-------- Excerpted data --------

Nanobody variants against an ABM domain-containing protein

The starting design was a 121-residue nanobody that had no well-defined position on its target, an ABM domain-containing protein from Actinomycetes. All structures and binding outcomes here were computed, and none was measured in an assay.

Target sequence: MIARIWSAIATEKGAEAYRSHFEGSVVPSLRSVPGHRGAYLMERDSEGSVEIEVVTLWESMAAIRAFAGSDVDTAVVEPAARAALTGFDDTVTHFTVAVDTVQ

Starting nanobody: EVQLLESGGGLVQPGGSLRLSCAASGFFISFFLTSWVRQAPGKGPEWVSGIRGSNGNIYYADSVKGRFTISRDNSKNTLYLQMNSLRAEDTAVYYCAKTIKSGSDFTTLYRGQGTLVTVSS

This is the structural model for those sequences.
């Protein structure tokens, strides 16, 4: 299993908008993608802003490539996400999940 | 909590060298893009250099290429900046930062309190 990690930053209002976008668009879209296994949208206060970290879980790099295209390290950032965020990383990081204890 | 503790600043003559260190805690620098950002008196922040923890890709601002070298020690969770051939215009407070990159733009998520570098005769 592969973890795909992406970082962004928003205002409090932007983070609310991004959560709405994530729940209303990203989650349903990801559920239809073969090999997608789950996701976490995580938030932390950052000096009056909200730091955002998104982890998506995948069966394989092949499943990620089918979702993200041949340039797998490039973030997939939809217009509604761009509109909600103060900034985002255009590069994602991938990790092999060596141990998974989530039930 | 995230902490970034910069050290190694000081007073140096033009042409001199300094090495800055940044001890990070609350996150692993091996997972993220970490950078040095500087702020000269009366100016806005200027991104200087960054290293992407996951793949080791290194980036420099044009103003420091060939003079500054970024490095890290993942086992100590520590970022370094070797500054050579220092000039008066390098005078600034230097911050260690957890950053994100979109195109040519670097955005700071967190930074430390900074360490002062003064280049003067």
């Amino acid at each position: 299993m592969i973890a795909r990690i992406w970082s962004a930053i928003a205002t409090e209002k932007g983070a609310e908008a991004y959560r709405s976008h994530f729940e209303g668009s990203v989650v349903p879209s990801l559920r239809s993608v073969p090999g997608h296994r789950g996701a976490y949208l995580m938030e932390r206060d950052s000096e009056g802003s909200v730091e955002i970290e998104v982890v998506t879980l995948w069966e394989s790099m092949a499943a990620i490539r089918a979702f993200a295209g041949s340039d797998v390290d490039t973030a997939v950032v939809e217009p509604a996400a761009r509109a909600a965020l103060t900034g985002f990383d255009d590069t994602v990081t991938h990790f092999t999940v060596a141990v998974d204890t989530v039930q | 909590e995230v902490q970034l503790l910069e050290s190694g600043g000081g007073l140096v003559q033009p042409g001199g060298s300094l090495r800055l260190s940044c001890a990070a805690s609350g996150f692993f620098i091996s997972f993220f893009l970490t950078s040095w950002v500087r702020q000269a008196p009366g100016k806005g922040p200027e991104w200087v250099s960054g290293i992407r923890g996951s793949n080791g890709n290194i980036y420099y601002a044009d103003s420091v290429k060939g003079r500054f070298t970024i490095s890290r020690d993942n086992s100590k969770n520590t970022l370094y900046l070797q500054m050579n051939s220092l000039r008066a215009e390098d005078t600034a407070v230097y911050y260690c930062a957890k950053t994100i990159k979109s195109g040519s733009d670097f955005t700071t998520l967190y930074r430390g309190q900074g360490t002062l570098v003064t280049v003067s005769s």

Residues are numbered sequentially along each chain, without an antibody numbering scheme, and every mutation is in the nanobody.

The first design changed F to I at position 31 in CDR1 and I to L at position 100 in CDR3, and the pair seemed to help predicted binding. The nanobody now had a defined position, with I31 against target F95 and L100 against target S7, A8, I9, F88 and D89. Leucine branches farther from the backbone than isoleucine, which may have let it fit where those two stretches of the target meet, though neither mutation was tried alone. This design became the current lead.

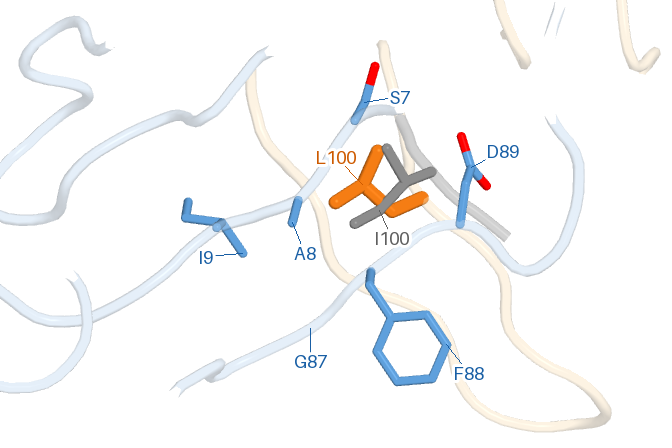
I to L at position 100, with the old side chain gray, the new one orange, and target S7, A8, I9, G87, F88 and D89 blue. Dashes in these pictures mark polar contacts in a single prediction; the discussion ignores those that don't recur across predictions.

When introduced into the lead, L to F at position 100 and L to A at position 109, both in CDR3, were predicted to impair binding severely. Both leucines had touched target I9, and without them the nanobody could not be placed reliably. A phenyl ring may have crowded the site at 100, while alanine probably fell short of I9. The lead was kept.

--------

Exercise directions: Exactly as written, reproduce the lines of the data above from the first line through the line where "This is the" appears.

Written answer:
Nanobody variants against an ABM domain-containing protein

The starting design was a 121-residue nanobody that had no well-defined position on its target, an ABM domain-containing protein from Actinomycetes. All structures and binding outcomes here were computed, and none was measured in an assay.

Target sequence: MIARIWSAIATEKGAEAYRSHFEGSVVPSLRSVPGHRGAYLMERDSEGSVEIEVVTLWESMAAIRAFAGSDVDTAVVEPAARAALTGFDDTVTHFTVAVDTVQ

Starting nanobody: EVQLLESGGGLVQPGGSLRLSCAASGFFISFFLTSWVRQAPGKGPEWVSGIRGSNGNIYYADSVKGRFTISRDNSKNTLYLQMNSLRAEDTAVYYCAKTIKSGSDFTTLYRGQGTLVTVSS

This is the structural model for those sequences.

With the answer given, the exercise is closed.